Eating disorders are messy, evil illnesses. It took me years before I stopped going to bed hungry IN RECOVERY, let alone all the times before that that I wasn’t sleeping because I was too hungry and practically invited the sleeplessness because it meant I was losing weight. It’s infuriating that lack of nutrition and my body trying to get me to eat by staying awake use to be my problem for not getting sleep and now it’s just straight up relentless anxiety.

I thought finally letting go of much of the eating disorder would feel much more freeing. It does feel freeing in a lot of ways, but it’s as if it opened up a whole other door for trauma to wreak havoc on my body. Sometimes, I want to go back and stay back because sometimes the eating disorder seems like it was a better path than trying to work through and get out of this trauma-land-quicksand. The eating disorder is predictable, at least. Panic attacks can come out of fucking nowhere sometimes. Triggers can be anything, sometimes unconsciously, and that is a hard pill to swallow.

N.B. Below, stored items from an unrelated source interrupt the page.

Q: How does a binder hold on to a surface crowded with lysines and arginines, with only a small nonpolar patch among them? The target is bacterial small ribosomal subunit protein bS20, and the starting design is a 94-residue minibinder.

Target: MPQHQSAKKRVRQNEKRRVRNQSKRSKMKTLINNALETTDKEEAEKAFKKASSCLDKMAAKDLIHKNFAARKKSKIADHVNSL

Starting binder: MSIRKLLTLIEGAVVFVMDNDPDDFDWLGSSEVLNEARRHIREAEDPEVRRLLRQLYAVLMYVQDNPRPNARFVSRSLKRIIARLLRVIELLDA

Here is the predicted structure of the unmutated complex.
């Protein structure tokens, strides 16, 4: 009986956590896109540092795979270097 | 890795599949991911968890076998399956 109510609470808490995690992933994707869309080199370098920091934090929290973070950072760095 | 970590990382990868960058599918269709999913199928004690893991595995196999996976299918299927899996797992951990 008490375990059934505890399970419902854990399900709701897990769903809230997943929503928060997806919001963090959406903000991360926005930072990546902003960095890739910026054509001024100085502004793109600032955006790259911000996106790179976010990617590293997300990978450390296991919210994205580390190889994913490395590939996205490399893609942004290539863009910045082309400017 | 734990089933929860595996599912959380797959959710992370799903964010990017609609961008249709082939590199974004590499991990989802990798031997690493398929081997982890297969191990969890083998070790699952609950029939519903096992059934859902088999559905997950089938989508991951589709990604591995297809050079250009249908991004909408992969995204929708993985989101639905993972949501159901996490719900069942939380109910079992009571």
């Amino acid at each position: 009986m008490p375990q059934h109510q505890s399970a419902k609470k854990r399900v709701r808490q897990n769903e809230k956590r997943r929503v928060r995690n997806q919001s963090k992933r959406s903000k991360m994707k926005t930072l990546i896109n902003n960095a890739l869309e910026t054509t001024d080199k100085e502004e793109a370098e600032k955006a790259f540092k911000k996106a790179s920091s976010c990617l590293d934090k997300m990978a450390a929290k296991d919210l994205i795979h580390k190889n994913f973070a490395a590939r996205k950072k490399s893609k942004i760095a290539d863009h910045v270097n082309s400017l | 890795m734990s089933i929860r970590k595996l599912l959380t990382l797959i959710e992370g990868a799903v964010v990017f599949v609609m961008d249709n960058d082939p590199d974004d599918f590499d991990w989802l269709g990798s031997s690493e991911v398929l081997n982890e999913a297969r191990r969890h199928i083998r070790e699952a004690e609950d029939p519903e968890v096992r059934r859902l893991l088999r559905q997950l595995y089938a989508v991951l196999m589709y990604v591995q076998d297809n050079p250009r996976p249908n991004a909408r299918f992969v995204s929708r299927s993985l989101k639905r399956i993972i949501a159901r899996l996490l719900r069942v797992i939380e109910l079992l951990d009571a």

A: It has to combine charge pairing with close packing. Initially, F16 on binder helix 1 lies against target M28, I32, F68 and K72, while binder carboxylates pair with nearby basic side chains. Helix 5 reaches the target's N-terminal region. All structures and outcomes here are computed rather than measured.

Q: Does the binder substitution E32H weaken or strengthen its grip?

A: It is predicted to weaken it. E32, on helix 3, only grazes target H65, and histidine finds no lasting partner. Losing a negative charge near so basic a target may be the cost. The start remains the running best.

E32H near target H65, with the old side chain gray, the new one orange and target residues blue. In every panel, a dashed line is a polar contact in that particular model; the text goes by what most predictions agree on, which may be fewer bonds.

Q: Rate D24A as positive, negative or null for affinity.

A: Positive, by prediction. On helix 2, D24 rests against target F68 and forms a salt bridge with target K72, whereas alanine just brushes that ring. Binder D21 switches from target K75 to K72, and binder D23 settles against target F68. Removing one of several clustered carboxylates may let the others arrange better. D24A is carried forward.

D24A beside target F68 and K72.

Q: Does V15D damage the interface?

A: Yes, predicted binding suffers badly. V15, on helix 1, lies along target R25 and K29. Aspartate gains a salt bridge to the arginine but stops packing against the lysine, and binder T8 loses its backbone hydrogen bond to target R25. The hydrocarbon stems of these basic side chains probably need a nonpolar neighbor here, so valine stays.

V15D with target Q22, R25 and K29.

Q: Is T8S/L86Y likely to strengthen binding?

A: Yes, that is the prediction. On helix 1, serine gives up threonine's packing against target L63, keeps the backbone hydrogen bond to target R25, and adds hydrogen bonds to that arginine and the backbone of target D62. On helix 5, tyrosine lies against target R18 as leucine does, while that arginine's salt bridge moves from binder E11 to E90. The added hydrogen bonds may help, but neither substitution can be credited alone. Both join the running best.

I feel like a disaster waiting to happen: not sure when I’ll hyperventilate and believe I’m about to die, but it will happen eventually…thanks brain!

I don’t ever wish this amount of sleep on anyone. It’s pure torture and makes living extremely difficult. I am so cranky and unproductive and it makes me feel like a huge waste of space. Which, depending on where I’m at emotionally, can trigger the eating disorder. IT’S A DREADFUL CYCLE I WANT OUT OF!

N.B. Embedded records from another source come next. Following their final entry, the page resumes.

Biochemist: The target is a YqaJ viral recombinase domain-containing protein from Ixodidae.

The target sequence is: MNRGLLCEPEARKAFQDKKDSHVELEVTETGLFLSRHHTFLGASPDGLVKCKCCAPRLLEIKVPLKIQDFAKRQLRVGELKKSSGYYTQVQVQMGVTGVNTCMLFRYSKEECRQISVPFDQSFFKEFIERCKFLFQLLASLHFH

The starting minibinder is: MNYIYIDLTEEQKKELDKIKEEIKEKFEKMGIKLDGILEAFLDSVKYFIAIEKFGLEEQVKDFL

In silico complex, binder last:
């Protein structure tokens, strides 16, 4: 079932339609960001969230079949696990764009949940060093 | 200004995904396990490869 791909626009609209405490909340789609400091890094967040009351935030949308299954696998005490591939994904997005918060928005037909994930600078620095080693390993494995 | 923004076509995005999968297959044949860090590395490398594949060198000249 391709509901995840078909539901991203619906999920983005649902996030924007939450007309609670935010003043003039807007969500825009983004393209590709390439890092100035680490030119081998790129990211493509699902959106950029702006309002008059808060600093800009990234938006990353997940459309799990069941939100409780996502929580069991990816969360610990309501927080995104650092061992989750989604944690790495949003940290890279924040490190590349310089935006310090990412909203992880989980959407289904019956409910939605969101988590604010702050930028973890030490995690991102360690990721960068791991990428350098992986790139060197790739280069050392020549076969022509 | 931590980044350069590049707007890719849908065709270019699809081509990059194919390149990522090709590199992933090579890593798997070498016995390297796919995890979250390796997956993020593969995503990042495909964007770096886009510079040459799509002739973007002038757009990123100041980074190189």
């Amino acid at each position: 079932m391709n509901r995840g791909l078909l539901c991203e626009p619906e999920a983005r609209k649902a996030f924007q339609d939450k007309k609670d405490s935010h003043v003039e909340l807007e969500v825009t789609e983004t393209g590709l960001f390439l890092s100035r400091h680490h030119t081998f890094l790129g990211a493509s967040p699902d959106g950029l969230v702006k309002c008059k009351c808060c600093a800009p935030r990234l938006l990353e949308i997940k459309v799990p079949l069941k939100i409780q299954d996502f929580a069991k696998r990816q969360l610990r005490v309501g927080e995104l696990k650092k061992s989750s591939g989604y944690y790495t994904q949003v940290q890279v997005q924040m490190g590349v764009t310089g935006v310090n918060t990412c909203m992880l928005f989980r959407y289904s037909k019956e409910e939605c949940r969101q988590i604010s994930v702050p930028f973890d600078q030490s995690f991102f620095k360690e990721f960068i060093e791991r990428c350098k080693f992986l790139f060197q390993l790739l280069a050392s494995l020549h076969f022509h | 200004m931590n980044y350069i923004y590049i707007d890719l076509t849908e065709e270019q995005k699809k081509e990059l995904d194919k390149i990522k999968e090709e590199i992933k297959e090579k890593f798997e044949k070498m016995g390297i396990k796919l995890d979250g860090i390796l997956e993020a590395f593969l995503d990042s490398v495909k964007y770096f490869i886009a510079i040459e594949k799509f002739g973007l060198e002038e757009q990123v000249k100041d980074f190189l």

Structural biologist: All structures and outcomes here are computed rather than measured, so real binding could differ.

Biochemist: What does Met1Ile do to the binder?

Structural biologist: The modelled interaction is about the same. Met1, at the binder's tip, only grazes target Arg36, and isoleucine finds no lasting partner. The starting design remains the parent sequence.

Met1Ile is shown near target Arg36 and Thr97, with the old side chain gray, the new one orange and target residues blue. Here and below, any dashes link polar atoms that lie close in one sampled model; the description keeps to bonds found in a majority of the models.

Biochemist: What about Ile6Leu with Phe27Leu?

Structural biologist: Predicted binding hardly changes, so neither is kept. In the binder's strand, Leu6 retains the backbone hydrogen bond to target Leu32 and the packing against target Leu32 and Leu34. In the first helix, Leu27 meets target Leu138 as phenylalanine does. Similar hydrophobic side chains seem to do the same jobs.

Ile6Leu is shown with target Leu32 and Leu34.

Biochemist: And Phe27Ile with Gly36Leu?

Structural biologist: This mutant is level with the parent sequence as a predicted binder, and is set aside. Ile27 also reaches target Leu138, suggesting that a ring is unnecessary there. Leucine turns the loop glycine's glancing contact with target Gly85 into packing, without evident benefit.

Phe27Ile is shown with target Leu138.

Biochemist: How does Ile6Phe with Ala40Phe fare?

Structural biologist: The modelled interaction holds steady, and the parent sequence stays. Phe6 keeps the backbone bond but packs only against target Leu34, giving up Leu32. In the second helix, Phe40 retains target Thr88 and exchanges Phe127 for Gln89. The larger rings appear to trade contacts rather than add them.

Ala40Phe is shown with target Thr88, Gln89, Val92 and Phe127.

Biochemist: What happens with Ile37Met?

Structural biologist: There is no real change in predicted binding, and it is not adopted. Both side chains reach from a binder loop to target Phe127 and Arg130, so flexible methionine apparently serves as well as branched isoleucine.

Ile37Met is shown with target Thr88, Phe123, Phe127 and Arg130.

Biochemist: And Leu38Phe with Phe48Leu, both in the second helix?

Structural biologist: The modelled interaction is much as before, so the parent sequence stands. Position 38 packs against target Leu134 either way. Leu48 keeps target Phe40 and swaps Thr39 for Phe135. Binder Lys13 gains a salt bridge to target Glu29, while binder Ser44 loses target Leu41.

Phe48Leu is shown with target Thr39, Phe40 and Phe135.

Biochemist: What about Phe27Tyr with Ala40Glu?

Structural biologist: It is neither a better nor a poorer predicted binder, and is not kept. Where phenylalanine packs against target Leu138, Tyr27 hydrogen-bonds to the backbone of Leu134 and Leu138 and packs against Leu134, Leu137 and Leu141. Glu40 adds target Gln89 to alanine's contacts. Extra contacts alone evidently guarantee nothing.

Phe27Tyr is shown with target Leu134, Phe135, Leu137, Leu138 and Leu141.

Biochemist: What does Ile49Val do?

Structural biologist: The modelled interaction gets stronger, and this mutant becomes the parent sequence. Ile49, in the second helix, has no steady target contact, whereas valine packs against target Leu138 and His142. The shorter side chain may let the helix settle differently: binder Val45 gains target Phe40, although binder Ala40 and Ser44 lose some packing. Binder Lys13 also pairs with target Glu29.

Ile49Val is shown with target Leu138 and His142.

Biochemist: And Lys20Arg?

There HAS to be another way, besides medication, to get my system sleeping and my anxiety under control. Lorazepam works, but I am so afraid of becoming addicted and never being able to sleep without it that I feel a bit chaotic with having it in my possession and instructions to use as needed when it feels like every night is needed.

So, starting May 1, I’m going to try my very best to follow this yoga plan. I love that the theme is trust–I’ve been working on trusting myself, my intuition, my wolfpack, my inner circle, and God. Maybe the next trust exercise is to trust my breath.

I’m putting it up for accountability. I’ve thought about doing these month plans dozens of times and never followed through. But I have to make a change, because this current pattern of insanely low amounts of sleep is going nowhere good. It’s only bringing me to dark places I never wanted to be.